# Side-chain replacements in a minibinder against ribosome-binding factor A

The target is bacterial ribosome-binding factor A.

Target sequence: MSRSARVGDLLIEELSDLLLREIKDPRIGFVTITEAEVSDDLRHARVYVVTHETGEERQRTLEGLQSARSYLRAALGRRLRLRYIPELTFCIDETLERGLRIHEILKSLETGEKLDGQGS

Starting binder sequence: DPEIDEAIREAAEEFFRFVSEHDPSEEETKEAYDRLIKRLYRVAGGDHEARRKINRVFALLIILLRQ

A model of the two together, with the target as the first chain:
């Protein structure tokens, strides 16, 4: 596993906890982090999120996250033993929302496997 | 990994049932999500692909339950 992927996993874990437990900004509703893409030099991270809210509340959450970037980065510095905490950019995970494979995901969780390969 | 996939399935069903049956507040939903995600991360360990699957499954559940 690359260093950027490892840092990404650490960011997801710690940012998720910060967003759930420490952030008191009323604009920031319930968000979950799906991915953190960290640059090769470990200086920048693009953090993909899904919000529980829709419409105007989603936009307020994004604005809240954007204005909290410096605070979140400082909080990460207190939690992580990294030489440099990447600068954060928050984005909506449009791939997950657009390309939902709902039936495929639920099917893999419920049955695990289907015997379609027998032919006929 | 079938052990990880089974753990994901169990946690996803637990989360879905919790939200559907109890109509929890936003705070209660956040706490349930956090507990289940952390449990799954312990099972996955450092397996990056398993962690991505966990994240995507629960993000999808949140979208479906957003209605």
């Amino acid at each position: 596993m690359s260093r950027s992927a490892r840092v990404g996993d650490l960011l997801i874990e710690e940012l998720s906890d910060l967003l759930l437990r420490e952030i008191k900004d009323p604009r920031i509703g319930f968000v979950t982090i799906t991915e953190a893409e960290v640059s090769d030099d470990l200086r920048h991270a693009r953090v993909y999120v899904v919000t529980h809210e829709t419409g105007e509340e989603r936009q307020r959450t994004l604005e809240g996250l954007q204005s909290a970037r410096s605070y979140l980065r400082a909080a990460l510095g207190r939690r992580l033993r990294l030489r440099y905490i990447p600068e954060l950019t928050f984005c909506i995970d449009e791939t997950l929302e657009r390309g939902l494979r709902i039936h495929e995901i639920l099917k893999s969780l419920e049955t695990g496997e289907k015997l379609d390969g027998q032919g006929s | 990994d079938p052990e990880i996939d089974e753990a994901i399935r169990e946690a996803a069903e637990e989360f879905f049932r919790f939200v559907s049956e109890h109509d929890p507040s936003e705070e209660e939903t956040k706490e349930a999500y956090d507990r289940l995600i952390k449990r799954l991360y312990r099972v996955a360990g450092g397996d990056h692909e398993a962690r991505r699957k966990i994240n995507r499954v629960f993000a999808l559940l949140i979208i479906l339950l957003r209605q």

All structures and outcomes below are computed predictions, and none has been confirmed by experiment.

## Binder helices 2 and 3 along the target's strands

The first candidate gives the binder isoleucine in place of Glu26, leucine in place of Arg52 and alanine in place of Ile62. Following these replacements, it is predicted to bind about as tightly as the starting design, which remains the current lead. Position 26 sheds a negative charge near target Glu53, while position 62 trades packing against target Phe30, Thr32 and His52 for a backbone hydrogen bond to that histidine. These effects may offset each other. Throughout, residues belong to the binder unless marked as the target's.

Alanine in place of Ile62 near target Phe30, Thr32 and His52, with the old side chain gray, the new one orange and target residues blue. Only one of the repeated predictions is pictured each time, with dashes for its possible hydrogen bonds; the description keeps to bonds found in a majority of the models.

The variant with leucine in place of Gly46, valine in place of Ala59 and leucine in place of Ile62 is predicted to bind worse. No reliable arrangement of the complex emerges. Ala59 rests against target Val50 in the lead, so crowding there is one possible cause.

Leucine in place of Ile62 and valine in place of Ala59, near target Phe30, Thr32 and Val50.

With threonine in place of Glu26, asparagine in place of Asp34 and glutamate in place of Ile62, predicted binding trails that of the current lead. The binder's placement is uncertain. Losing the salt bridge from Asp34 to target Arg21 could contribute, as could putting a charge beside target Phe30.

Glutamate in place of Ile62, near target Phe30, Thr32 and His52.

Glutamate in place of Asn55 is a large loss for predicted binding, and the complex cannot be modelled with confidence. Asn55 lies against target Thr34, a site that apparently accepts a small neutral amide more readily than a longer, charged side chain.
======
> _Exercise_
Give back exactly the lines above, from the line containing "All structures and" through the line containing "Leucine in place of Ile62 and", with both end lines and nothing more.

> _Written answer_
All structures and outcomes below are computed predictions, and none has been confirmed by experiment.

## Binder helices 2 and 3 along the target's strands

The first candidate gives the binder isoleucine in place of Glu26, leucine in place of Arg52 and alanine in place of Ile62. Following these replacements, it is predicted to bind about as tightly as the starting design, which remains the current lead. Position 26 sheds a negative charge near target Glu53, while position 62 trades packing against target Phe30, Thr32 and His52 for a backbone hydrogen bond to that histidine. These effects may offset each other. Throughout, residues belong to the binder unless marked as the target's.

Alanine in place of Ile62 near target Phe30, Thr32 and His52, with the old side chain gray, the new one orange and target residues blue. Only one of the repeated predictions is pictured each time, with dashes for its possible hydrogen bonds; the description keeps to bonds found in a majority of the models.

The variant with leucine in place of Gly46, valine in place of Ala59 and leucine in place of Ile62 is predicted to bind worse. No reliable arrangement of the complex emerges. Ala59 rests against target Val50 in the lead, so crowding there is one possible cause.

Leucine in place of Ile62 and valine in place of Ala59, near target Phe30, Thr32 and Val50.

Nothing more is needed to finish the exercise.